There’s no template for the ideal coffee date. From first dates that run hours long, to networking over espresso on lunch hour, there’s only one key necessity - actually going. We’re always connected, but never connecting. The Cut describes it best: “The coffee date, I now firmly believe, is the most underestimated of all social interactions that require us to turn off Netflix and put on real pants.”
You’re giving the gift of your own time, letting that person know that you value them enough to sit down, turn off, and tune into what’s happening in their life. And, as much as we all care about that, we get busy. Dates get pushed aside, rainchecks are called, and eventually the date is gone. Make it a priority in the next couple months to carve out that time and bring back the magic of coffee dates into your life. A twist on the bucket list if you will, we challenge you to make your own coffee date list.
Coffee is a connection
Author and writer Robbie Abed planned 250 coffee meetings in 400 days. The result was hundreds of connections and a strong network he could rely on, that could also count on him. Mark Suster wrote that 50 coffee meetings is the entrepreneur’s equivalent of that essential “10,000” hours.
Rainesford Stauffer sums up the magic of that espresso, “It’s not coffee, the beverage, that hold the magic; it’s coffee, the social activity.” Other activities allow for distraction, with the simple coffee date, you have to rely on the connection you have with each other. It’s a terrifying and exhilarating way to get to actually know someone, as they are.
Time to get started
Make a list of people
Who are you going to connect with? After starting with your obvious friends, think of the people you haven’t seen in awhile. Old relatives, past co-workers, a good friend that you haven’t seen in ages but always promise to grab coffee with when you see them.
Here are some ideas:
- Grandparents, aunts, cousins
- Past co-workers
- Someone you admire (professionally or personally)

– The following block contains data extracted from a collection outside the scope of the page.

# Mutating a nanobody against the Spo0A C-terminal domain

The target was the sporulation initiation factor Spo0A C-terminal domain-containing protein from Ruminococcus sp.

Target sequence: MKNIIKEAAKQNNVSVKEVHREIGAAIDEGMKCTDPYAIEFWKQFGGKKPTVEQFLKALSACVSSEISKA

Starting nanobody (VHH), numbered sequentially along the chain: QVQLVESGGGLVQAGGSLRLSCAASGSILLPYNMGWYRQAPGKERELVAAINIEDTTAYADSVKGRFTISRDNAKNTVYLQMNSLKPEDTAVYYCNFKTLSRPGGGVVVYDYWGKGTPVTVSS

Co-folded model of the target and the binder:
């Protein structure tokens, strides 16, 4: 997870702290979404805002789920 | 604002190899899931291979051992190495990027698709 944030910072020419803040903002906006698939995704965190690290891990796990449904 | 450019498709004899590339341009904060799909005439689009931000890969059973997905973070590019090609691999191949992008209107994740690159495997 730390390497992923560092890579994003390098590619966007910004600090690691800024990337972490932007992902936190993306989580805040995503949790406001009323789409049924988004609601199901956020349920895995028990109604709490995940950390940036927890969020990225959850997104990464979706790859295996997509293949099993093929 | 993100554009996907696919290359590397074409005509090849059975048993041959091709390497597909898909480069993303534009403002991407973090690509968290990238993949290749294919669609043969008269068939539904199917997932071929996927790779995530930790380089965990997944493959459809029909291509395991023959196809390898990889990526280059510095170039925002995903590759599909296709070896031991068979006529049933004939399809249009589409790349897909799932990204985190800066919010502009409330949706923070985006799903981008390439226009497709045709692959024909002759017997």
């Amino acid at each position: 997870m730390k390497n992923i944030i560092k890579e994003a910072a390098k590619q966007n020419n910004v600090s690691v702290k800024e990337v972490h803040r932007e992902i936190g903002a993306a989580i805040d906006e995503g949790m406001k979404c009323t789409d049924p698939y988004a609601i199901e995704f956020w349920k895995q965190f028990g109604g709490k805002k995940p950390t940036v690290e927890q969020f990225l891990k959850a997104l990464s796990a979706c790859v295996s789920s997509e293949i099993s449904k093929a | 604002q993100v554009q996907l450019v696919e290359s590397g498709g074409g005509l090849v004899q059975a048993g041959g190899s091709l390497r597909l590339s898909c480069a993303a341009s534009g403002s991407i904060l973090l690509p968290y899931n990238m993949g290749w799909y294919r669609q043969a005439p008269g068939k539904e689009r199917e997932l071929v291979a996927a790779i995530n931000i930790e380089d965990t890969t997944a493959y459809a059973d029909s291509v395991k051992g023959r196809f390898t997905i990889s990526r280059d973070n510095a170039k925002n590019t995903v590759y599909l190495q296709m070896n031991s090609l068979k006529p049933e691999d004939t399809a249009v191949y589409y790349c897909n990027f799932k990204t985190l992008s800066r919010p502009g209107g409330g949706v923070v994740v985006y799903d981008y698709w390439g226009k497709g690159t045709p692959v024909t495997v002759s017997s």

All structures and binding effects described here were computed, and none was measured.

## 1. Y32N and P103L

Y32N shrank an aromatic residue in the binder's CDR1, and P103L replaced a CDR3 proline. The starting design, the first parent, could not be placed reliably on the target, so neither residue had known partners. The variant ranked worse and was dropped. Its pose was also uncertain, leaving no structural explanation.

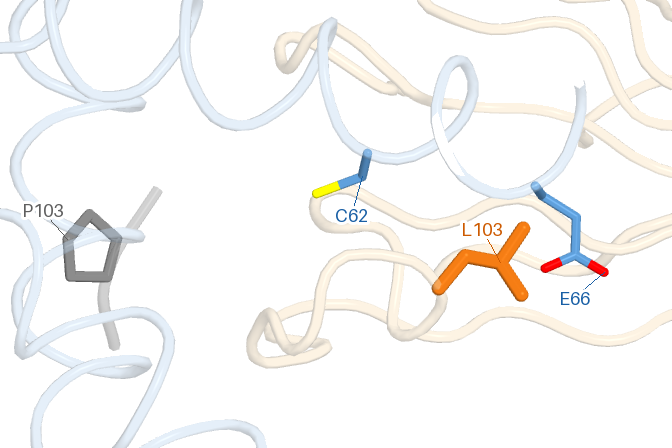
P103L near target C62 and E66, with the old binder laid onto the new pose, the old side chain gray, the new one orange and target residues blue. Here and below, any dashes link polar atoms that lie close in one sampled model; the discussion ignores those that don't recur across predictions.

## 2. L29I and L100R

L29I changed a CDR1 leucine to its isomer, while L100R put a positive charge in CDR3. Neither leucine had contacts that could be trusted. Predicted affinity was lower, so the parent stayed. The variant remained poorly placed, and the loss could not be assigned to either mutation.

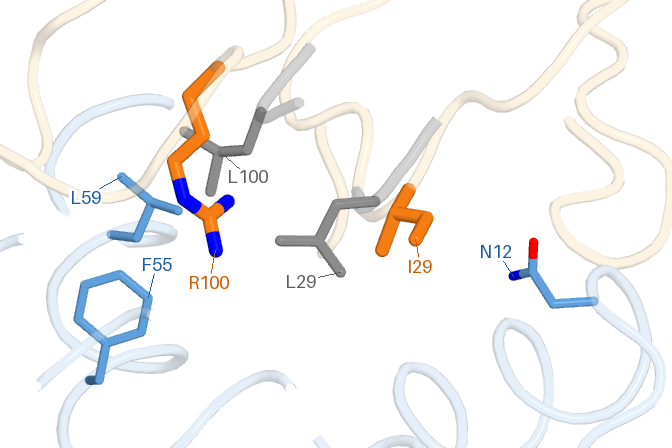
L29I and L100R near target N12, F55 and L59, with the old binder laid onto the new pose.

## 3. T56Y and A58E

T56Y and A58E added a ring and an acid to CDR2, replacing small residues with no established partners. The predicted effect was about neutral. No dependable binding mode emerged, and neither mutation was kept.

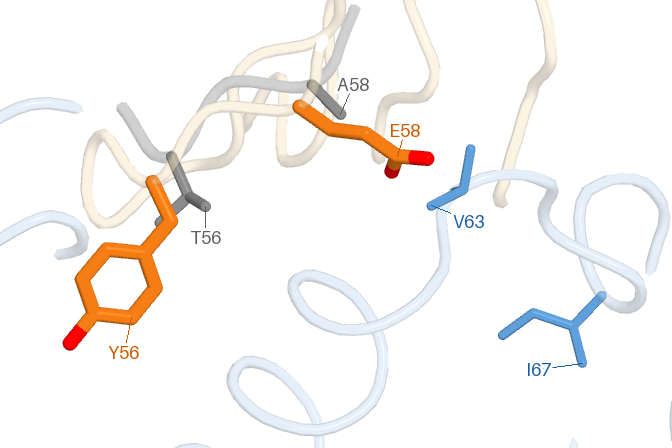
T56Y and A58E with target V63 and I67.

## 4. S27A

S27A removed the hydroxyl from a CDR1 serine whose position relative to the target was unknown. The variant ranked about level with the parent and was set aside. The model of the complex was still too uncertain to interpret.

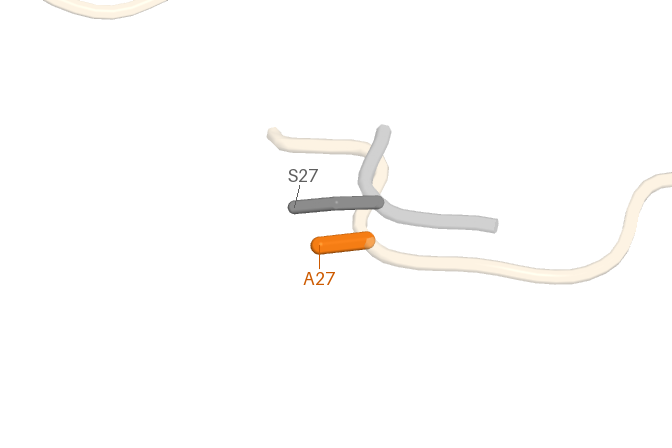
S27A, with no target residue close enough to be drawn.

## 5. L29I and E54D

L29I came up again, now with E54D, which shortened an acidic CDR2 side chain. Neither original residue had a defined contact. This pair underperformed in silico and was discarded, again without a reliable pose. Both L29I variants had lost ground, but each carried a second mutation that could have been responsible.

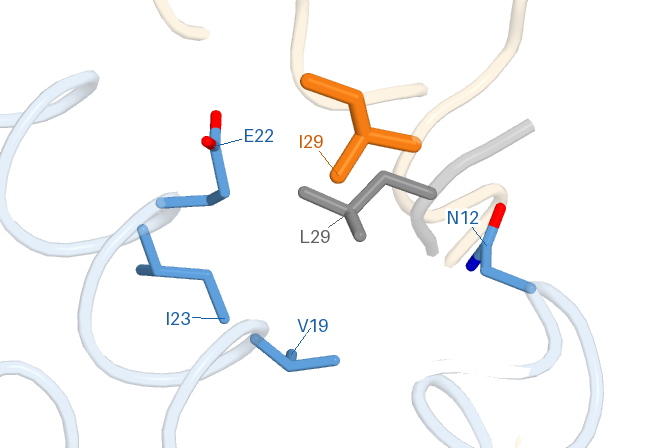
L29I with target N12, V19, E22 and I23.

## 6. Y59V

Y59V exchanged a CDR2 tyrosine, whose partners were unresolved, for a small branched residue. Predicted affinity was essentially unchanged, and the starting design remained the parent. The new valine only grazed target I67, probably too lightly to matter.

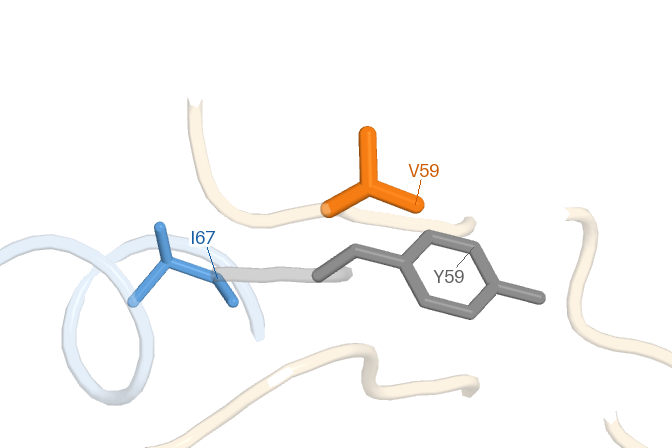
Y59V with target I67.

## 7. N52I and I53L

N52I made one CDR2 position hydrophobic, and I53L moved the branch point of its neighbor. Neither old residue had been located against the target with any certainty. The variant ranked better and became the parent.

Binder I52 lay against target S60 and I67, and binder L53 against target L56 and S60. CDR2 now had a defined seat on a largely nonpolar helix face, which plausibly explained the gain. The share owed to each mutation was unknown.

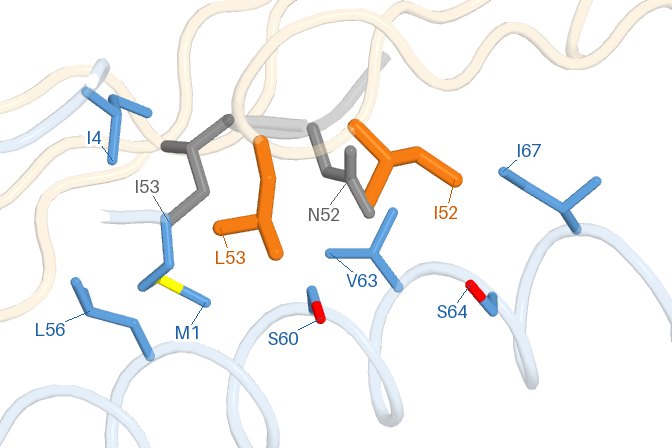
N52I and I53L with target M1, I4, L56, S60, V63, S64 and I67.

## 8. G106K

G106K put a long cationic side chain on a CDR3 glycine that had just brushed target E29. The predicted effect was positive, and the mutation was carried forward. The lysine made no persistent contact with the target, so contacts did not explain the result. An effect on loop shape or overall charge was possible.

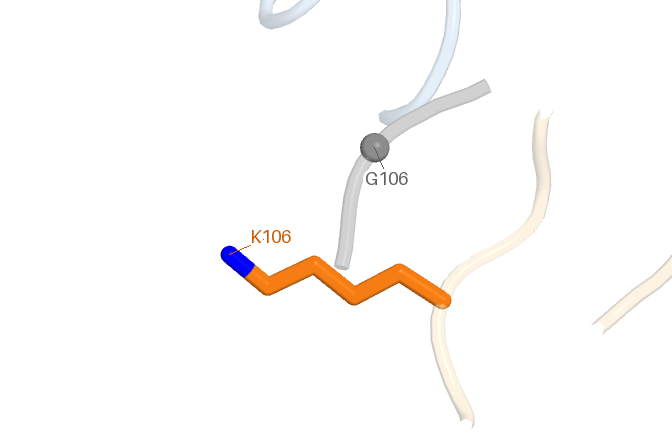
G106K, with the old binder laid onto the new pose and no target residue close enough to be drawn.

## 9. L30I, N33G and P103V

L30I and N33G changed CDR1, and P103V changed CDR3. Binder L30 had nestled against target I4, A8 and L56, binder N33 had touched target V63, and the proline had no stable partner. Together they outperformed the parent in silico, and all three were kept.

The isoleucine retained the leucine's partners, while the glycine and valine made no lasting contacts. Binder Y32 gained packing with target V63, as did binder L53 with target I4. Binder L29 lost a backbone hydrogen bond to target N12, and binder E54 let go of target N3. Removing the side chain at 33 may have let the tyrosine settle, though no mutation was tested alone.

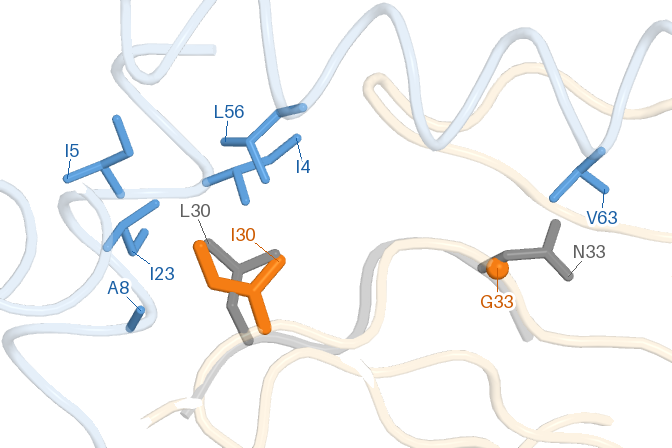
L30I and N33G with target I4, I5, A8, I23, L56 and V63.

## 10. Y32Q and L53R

- A good friend you haven’t seen in ages but always promise to grab coffee with when you see them
- A new friend you recently met but haven’t connected with since “that” event
The Professional Route
Deb Halliday is a community builder who was asked to design a new initiative to advance early childhood learning. She challenged herself to get 100 cups of coffee with leading experts in her field so she could bring diverse views to the new project. If you have a project coming up at work, or a personal passion you wish to pursue, reach out to skilled people in that field and set a time.
Choose a unique spot
Get out of your normal routine and pick a new spot you’ve always wanted to try. The fact that you took the time to choose the perfect spot will show. Better, carve a couple hours out and choose a new neighbourhood to explore with your friend.
Send the invite
Email, text, handwritten note; however you want to play it, you won’t meet with anyone unless you actually ask. If you get anxiety or feel intimidated, set a timer (max an hour), and send the invite by the time it’s done. Worst thing? They say no (gasp). And you move on.
Plan the date
Planning a date is easy - sticking to it is the hard part. Send your date a Thoughtfull Gift of Time certificate to lock it in, and put the date in your physical calendar (or phone), set a reminder for a day before so you don’t have to pull the I’m-so-sorry-I’m-super-busy-can-we-push-it-back?
Turn off your phone, and focus on giving all your attention to the person sitting in front of you. Something as simple as an hour talking to someone is enough to start a friendship, change your views, and give you inspiration.